Breathe In. Breathe Out.

Maybe this is just a me problem, but I am feeling extra scattered lately. I forget why I sat down to my computer. I am finding my sandals scattered throughout my house. I have completely given up on keeping the kitchen table cleared of 5 people’s worth of scattered bric a brak. I feel like I am mentally peering at my life over a fence, unable to clearly view what I am meant to be seeing.

When I get this way, I feel as if I have left little pieces of myself strewn across the dozen of tasks I have going at one time. Nothing gets my full attention, nothing gets completely finished. It’s time for a mental cleanup. Time to pick up the pieces of attention (along with the shoes) and put it all to rights.

One of my most effective ways of doing this on the go, without some serious alone time (which apparently is NOT HAPPENING IN 2020) is to focus in on my breath. Breathe In, Breathe Out. There is a practice in my faith tradition called a breath prayer. It is when you couple a short phrase with your breath, saying half of it mentally on your inhale, the other half on the exhale. Repeating over and over until your spirit has caught back up with your runaway lifestyle.

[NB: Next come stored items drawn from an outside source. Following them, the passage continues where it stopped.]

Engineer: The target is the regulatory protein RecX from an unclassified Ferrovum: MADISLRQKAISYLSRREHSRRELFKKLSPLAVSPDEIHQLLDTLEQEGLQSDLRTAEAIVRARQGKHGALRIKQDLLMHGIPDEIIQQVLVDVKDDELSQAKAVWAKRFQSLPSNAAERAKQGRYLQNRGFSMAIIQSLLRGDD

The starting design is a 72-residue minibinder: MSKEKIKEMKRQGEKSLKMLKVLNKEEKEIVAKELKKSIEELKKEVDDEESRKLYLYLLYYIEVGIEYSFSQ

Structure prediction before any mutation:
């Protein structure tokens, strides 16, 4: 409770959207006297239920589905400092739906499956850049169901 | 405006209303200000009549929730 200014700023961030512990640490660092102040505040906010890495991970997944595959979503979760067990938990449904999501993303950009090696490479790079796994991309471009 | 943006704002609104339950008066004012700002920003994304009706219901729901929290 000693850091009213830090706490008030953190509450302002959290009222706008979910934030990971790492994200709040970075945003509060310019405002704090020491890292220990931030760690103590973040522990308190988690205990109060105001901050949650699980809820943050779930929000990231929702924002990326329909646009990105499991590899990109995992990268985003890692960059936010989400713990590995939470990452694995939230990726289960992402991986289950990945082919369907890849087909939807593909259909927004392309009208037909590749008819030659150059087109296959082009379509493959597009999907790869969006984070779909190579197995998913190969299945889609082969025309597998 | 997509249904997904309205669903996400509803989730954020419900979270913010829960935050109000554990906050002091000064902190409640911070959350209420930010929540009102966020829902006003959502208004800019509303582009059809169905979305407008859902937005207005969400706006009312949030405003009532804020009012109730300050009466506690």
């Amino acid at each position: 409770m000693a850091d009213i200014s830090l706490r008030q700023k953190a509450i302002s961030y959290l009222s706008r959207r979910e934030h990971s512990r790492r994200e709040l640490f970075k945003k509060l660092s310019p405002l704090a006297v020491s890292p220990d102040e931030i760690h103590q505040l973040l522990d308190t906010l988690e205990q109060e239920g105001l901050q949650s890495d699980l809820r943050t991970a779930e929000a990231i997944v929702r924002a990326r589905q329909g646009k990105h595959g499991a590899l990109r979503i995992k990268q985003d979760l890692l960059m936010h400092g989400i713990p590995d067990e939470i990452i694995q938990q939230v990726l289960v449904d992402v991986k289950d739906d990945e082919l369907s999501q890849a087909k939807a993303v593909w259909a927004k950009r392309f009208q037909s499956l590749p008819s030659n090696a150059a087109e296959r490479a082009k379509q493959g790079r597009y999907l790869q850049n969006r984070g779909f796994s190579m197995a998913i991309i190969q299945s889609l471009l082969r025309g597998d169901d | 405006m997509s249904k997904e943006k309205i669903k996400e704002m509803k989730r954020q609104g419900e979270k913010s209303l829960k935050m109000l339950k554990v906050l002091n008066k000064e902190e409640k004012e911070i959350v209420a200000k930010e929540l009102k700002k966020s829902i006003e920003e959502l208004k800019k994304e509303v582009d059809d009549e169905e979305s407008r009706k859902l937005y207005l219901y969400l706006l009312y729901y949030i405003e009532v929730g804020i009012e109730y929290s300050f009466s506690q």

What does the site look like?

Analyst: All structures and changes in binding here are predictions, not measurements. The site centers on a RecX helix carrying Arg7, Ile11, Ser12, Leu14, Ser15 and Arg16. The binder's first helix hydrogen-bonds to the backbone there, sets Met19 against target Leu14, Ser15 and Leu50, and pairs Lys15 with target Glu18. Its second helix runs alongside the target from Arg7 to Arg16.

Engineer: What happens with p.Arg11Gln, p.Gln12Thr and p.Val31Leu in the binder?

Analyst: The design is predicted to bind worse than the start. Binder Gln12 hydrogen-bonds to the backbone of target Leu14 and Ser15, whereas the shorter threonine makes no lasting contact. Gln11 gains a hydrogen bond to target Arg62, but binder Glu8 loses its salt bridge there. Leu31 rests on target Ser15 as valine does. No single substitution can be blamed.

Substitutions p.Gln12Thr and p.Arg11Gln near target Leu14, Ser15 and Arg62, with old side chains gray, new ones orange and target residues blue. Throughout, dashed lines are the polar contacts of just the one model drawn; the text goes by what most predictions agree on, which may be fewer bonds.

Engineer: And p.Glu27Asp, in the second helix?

For me, as a Christian, the prayer I return to again and again is a 4th century prayer called the prayer of the heart,, commonly practiced in Eastern Orthodox Traditions. (in) Jesus Christ (out) Son of the Living God (in) have mercy on me (out) a sinner.

However, the practice of breath prayer (or meditation) can be used by anyone, of any tradition. All you need is a short, centering phrase, a willing mind, and some oxygen. In a time where COVID is attacking the very breath in the lungs of people across the world, I find this to be a beautiful practice of both gratitude and refocusing.